Na marginesie – kalibracja „fachowca” doprowadziła do nijakości obrazu: rozjaśnienio- zamglenia, utraty kontrastu itp. , a doprowadzenie do lepszego stanu kosztowało mnie mnóstwo pracy,
zadowolony jestem średnio.
Aktualnie trudno nam znaleźć informacje o tej serii, czy to na pewno jego właściwa nazwa?

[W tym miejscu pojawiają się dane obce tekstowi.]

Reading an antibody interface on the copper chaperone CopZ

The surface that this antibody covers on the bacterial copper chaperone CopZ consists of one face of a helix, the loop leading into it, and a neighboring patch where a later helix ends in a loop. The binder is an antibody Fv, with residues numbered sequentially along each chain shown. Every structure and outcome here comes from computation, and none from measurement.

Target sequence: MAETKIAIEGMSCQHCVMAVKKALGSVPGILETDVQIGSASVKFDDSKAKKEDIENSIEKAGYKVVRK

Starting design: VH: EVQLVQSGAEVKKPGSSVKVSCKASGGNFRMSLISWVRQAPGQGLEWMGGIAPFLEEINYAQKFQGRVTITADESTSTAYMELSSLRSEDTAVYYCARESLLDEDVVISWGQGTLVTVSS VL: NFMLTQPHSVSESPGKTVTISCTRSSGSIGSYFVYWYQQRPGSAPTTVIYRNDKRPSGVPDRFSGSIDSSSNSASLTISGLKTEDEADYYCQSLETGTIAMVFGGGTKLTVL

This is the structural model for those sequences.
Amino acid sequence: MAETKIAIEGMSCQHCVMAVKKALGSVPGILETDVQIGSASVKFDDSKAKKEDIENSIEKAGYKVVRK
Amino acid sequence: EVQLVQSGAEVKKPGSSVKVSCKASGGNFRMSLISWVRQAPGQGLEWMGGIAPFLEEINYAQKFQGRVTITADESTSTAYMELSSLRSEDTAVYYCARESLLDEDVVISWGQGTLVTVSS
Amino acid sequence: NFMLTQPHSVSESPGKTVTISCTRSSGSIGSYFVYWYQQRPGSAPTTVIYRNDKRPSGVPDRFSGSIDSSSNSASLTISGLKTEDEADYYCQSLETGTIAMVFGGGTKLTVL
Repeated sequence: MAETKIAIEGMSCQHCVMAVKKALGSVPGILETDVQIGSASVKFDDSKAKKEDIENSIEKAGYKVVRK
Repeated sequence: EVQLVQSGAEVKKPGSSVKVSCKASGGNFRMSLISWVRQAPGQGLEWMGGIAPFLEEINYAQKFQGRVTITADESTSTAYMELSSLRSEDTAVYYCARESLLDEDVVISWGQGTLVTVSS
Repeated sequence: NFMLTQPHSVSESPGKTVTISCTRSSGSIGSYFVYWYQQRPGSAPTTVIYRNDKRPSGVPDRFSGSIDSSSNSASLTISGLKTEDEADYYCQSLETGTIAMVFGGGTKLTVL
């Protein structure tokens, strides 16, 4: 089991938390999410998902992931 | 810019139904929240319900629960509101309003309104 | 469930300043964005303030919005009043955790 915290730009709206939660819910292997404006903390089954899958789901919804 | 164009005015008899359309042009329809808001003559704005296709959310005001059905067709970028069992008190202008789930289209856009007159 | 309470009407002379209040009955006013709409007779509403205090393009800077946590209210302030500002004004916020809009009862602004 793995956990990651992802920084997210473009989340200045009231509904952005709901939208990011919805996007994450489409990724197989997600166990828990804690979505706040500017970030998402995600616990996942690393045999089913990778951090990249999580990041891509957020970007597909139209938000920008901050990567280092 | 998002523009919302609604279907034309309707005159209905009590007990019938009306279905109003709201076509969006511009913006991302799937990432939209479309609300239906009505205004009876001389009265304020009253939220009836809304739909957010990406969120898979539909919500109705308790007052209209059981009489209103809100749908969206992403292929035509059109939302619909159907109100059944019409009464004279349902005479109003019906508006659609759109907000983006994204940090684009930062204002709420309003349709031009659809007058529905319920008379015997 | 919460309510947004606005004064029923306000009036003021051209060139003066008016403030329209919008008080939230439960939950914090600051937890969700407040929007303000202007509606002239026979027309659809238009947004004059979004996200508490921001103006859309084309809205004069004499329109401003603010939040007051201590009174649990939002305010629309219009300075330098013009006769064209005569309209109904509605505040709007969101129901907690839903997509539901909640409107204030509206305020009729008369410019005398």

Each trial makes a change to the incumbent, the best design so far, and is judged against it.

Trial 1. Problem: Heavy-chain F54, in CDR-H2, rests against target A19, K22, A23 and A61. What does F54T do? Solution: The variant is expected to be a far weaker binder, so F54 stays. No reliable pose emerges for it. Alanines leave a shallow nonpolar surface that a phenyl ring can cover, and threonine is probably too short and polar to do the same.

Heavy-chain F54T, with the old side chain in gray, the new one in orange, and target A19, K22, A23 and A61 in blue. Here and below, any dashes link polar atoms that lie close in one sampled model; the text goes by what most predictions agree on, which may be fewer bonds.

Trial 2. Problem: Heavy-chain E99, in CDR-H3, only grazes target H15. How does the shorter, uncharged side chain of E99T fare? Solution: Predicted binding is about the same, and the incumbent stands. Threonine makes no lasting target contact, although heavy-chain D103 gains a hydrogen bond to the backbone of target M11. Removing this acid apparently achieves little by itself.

Niestety kalibracja nie przypadnie do gustu każdemu, ma ona na celu zbliżenie obrazu do referencyjnego obrazu i zamierzeń reżysera, często z dużo mniejszym kontrastem niż przy fabrycznych ustawieniach telewizora. Przed kalibracją warto sprawdzić wrażenia z oglądania w trybie kinowym, który powinien być najbardziej wierny oryginałowi bez dodatkowej kalibracji.
Dzień dobry Panie Tomaszu,
Czy testowany TV posiada VRR i ALLM? Nie wspomniał Pan w opisie, również nie ma tego w opisie na stronie xkomu.
Ten model wspiera VRR i automatyczne włączanie trybu gry, możesz go znaleźć w ustawieniach trybów wideo.